| WHAT IS EXPECTED |
Go over the data below line by line, and state how many lines contain the string "stronger". Give the number only.

====== DATA SUPPLIED

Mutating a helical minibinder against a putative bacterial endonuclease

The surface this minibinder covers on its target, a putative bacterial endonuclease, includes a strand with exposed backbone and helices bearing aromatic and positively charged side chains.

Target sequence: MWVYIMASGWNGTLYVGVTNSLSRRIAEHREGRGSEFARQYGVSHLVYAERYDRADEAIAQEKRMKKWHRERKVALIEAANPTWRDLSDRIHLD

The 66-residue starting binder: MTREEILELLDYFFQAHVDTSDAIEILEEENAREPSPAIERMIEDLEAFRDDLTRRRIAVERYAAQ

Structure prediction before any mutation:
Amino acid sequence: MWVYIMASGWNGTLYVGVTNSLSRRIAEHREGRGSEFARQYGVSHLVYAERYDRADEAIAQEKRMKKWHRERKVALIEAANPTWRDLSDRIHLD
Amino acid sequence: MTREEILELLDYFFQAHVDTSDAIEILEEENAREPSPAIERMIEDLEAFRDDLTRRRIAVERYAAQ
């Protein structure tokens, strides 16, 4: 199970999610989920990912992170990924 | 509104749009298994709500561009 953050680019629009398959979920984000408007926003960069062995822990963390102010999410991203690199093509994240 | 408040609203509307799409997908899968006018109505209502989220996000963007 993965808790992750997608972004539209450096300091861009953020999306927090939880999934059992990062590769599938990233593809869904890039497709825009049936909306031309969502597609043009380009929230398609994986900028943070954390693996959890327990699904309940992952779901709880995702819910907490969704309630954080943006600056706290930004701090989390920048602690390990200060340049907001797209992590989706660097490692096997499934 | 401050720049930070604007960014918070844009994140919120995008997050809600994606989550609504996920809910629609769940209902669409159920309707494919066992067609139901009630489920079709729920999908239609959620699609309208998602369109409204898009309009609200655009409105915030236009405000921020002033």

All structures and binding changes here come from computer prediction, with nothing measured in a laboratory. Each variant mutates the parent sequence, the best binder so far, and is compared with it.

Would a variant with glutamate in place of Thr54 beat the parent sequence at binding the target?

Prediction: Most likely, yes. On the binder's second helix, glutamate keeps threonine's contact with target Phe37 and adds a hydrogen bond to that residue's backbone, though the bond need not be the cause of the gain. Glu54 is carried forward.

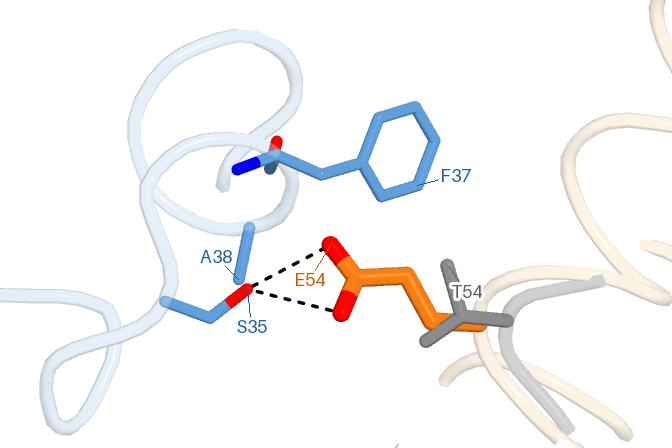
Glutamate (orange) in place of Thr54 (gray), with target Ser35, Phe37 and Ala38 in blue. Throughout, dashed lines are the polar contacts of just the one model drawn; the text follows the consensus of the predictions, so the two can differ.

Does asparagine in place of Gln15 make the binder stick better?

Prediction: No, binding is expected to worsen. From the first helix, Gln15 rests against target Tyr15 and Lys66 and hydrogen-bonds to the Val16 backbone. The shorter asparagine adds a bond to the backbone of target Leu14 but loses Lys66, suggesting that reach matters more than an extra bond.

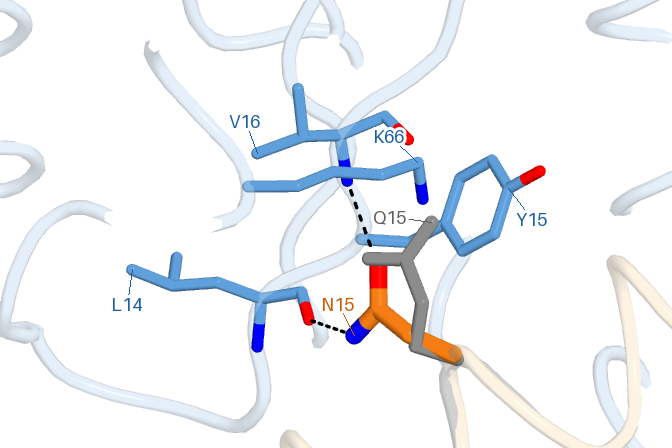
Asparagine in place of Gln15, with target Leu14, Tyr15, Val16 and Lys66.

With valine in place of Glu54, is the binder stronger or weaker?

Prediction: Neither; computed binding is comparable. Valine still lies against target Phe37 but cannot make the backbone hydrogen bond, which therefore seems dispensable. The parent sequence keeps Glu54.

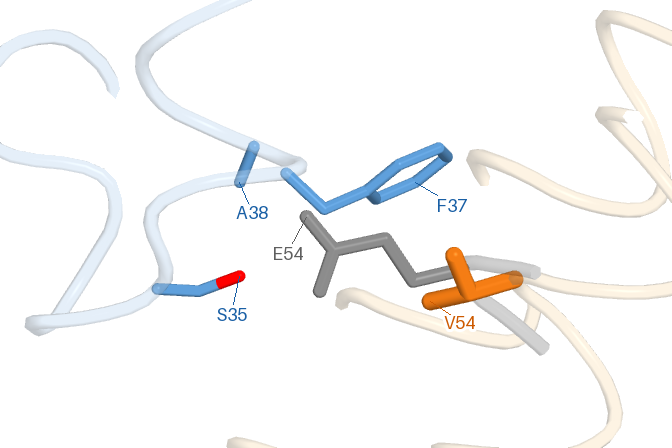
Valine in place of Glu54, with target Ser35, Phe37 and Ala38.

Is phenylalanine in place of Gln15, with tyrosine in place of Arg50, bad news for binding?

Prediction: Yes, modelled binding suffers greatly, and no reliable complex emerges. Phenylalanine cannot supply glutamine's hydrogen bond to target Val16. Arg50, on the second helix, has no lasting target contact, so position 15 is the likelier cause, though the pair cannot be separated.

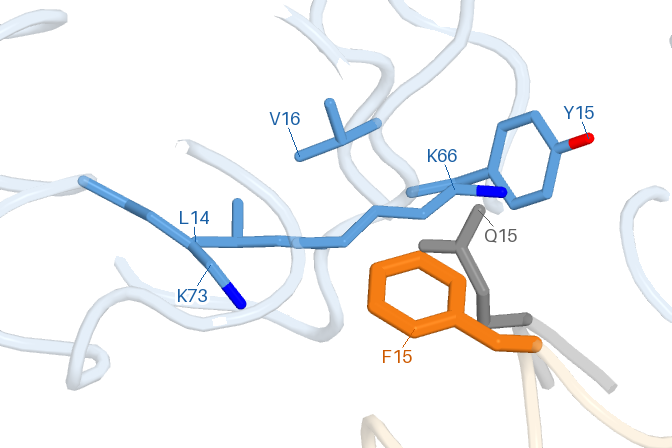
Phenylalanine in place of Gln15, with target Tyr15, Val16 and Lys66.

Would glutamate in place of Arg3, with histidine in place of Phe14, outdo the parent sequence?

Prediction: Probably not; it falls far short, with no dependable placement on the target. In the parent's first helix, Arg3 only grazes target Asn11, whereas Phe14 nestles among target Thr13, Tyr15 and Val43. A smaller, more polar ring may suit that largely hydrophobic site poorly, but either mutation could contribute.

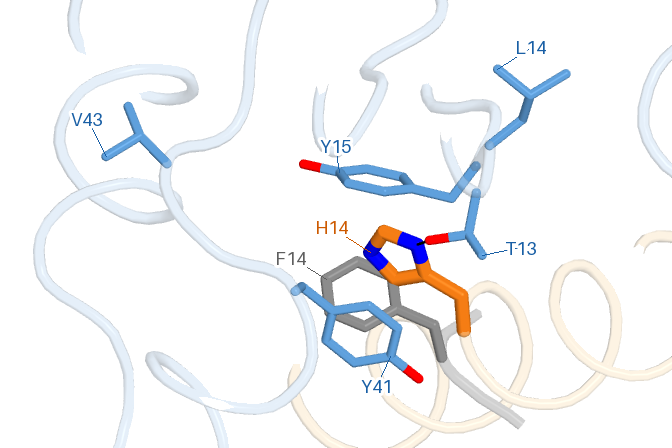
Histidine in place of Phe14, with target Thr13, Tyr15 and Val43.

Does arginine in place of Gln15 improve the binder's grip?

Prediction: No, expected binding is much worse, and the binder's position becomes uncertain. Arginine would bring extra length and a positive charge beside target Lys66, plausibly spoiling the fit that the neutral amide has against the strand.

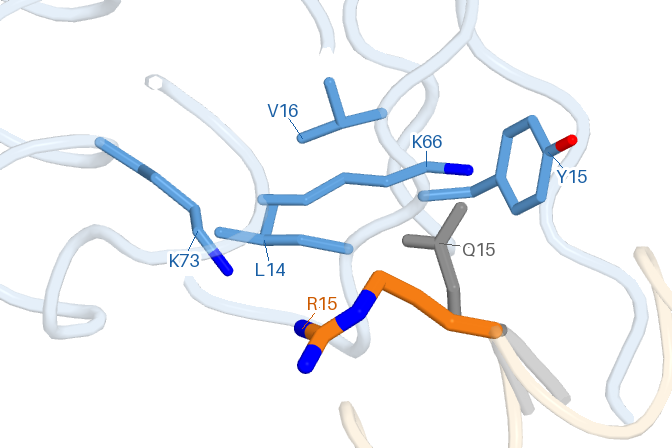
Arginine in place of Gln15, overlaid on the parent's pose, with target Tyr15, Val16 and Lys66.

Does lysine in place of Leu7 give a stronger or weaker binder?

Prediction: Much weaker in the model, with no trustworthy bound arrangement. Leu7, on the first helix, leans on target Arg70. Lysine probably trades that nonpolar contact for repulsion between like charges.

============

| TASK RESPONSE |
2